Among other things, providing a direct threaded engagement 1018 region between the head adapter 112 and the low-profile drain adapter 1004, allows for an overall height of the tile 116 relative to the subfloor 102, e.g., height (HZ) that can be lower (e.g., shorter in height) than any of the previous embodiments. The height (HZ) may be defined by an adjustment of the head adapter 112 relative to the subfloor 102 by threading the head adapter 112 further into or out of the threaded low-profile drain adapter 1004 tube portion.



FIGS. 11A-16 describe various embodiments of a low-profile drain system 1100 in accordance with embodiments of the present disclosure. The low-profile drain system 1100 may include a dry-seal system comprising a threaded plate 1112 and threaded plate gasket 208 attached to the drain base 104. When attached, the dry-seal system prevents fluid, or vapor, from passing through the threaded plate gasket 208 and the threaded plate 1112 at the sealed interface.


Referring to FIG. 11A, an exploded perspective view of a low-profile drain system 1100 is shown in accordance with embodiments of the present disclosure. The low-profile drain system 1100 in FIG. 11A, shows the various components (e.g., the threaded plate gasket 208, threaded plate 1112, low-profile drain adapter 1104, drain insert 1116, and the adjustable flange 1124) exploded along the drain center axis 114.


The low-profile drain adapter 1104 of FIG. 11A shows a flush-mount system including flat head screws and countersunk receiving features in the threaded plate 1112. This flush-mount (e.g., low profile mount system, etc.) is illustrated in greater detail with regard to FIG. 11D. As shown in FIG. 11D, the low-profile drain adapter 1104 is able to be mounted flush with the threaded plate 112, at least at a perimeter of the threaded portion of the low-profile drain adapter 1104 tube portion.
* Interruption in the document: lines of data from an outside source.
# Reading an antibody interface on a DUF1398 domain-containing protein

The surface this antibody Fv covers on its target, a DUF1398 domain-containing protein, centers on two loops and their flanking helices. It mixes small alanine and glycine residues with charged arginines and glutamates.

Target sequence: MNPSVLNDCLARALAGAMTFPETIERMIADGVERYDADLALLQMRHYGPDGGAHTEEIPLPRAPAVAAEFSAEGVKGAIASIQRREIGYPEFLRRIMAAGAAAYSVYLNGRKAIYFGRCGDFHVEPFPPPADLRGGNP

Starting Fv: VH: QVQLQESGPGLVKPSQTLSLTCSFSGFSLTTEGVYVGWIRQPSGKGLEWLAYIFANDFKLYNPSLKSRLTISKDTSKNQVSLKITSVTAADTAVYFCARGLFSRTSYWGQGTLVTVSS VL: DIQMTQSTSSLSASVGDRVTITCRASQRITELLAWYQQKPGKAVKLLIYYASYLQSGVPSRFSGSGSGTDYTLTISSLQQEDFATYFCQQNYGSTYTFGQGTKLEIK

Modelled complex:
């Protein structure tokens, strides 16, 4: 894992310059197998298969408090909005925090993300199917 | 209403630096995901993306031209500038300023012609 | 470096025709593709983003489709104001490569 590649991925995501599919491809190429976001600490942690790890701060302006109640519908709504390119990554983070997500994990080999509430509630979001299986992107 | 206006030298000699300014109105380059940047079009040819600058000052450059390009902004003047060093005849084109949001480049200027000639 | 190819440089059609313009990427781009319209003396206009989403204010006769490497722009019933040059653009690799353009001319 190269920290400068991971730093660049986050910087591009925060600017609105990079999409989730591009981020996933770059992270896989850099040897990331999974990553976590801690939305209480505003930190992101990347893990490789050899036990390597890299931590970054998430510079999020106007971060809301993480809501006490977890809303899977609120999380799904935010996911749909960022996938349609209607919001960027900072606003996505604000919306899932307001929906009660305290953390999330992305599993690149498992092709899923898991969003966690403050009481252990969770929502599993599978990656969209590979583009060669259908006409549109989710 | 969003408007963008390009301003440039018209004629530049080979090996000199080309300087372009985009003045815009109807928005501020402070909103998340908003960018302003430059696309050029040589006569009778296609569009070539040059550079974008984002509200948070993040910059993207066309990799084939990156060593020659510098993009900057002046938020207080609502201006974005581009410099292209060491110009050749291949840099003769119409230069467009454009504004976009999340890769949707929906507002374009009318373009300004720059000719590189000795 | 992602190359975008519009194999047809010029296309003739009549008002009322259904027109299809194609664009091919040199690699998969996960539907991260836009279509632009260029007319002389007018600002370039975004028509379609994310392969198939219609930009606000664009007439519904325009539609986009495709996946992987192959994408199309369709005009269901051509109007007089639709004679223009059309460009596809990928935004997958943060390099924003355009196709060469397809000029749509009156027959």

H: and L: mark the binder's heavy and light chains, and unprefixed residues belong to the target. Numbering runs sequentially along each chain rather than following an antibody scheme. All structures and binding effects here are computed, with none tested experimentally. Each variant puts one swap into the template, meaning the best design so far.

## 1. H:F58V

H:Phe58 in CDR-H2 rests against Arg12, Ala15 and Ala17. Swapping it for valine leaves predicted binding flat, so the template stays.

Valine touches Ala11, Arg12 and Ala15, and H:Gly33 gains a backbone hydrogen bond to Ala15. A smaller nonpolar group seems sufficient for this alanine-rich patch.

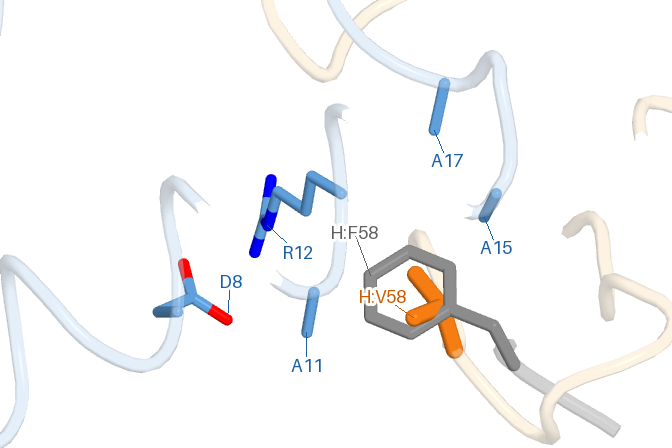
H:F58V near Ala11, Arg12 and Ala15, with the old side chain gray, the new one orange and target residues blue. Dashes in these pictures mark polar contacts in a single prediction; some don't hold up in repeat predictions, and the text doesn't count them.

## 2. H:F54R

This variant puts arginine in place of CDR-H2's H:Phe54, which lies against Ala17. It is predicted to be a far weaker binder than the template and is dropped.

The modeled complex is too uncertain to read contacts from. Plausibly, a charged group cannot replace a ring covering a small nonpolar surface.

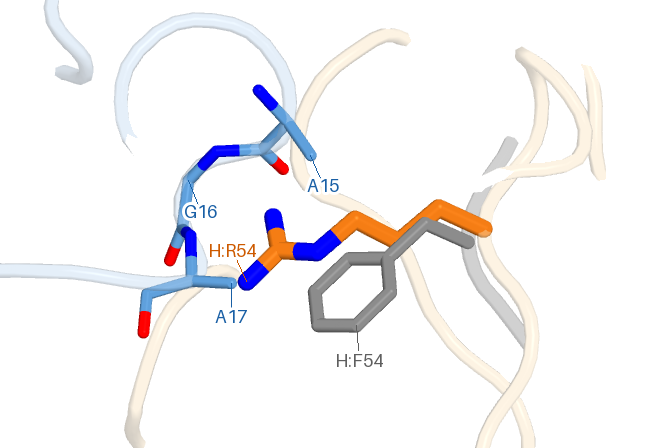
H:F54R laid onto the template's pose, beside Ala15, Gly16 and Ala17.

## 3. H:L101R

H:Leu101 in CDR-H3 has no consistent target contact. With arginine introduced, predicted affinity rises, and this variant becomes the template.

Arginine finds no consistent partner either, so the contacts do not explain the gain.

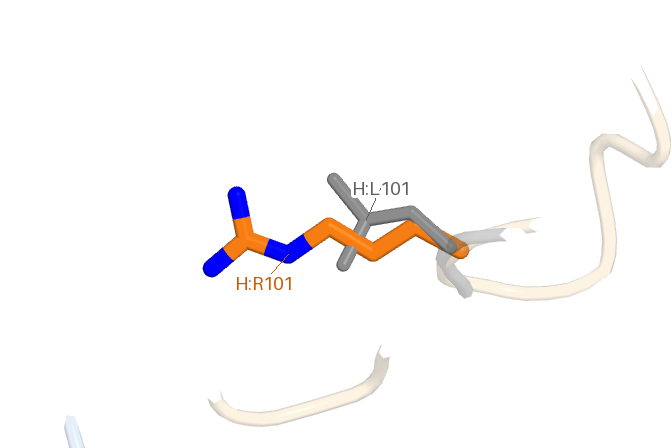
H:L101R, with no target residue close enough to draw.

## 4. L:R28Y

The mount screws are shown in FIG. 11D as being countersunk in the threaded plate 1112 providing the clearance for the flush mounted low-profile drain adapter 1104 show, at least, in FIGS. 11C and 11D. It is an aspect of the present disclosure that the flush-mount system described in conjunction with FIGS. 11A-16 may be used with any of the low-profile drain adapters 204, 804, 1004, 1104 described herein.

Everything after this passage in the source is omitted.